Task directions:
Whenever a line contains "KLVRFLMKLSHETVNIELKNGTQVSGTIMGVDVAMNTHLRAVSMTVKNKEPVKLDTLSIRGNNIRYIILPDPL", include it in the count; reply with the number of such lines in the data and nothing else.

+++ Available data

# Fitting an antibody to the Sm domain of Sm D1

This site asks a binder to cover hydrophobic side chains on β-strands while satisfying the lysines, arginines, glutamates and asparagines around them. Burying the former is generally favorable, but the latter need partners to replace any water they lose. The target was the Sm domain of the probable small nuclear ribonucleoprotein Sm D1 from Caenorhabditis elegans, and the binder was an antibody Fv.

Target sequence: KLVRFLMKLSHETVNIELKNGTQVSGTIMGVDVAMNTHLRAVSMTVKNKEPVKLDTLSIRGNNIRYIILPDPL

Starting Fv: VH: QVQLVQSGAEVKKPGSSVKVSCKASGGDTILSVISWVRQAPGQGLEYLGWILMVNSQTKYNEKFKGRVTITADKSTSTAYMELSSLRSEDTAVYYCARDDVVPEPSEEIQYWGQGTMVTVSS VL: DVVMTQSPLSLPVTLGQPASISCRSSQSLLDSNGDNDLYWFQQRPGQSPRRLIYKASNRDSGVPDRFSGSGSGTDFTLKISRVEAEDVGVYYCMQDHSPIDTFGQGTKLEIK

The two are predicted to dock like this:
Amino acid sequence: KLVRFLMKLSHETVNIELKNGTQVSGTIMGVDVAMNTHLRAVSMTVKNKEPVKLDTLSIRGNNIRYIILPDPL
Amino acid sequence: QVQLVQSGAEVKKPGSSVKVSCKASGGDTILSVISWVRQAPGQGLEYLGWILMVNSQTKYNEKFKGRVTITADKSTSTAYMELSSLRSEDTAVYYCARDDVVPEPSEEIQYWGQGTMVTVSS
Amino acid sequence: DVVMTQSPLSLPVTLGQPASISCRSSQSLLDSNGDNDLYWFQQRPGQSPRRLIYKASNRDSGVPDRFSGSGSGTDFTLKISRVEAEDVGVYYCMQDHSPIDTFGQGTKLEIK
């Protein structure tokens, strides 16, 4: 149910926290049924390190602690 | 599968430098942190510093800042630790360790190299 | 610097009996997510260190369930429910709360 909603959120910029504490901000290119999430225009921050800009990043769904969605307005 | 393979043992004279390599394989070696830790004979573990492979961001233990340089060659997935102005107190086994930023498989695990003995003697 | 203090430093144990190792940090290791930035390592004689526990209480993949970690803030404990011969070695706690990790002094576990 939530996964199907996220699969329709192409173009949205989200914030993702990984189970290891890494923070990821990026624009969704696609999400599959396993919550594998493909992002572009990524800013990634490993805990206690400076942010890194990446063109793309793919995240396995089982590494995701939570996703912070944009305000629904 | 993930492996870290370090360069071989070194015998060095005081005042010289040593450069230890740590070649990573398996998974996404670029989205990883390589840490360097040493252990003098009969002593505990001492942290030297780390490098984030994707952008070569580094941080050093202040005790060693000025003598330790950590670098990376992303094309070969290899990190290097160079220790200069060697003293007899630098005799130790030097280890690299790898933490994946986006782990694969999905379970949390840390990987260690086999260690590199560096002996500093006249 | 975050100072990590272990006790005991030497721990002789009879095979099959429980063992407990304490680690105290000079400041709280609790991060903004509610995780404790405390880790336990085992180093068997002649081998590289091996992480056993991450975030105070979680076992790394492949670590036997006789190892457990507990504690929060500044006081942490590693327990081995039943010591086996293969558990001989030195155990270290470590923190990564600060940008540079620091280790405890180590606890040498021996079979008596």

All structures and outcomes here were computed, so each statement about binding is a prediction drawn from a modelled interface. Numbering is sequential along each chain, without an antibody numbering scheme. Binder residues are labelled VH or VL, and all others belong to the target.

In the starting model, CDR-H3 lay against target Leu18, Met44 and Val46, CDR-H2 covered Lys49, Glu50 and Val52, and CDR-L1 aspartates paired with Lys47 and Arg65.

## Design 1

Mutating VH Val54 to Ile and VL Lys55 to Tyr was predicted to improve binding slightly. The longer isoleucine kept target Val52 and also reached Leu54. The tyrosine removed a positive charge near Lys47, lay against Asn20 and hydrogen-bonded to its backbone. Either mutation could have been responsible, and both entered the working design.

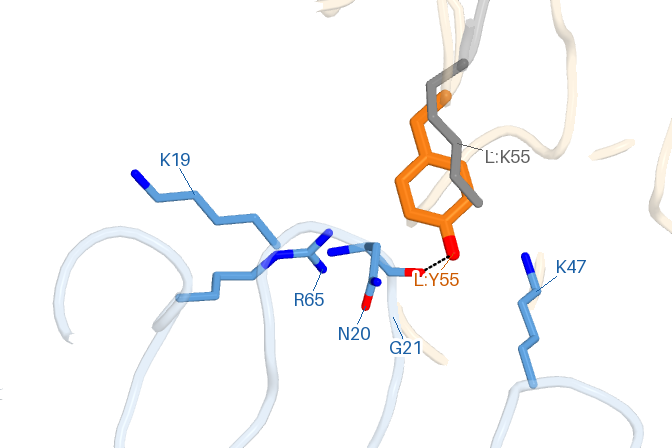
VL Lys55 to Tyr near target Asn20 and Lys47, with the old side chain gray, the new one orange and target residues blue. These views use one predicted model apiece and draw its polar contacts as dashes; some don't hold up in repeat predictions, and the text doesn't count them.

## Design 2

++++++

Result for this task:
2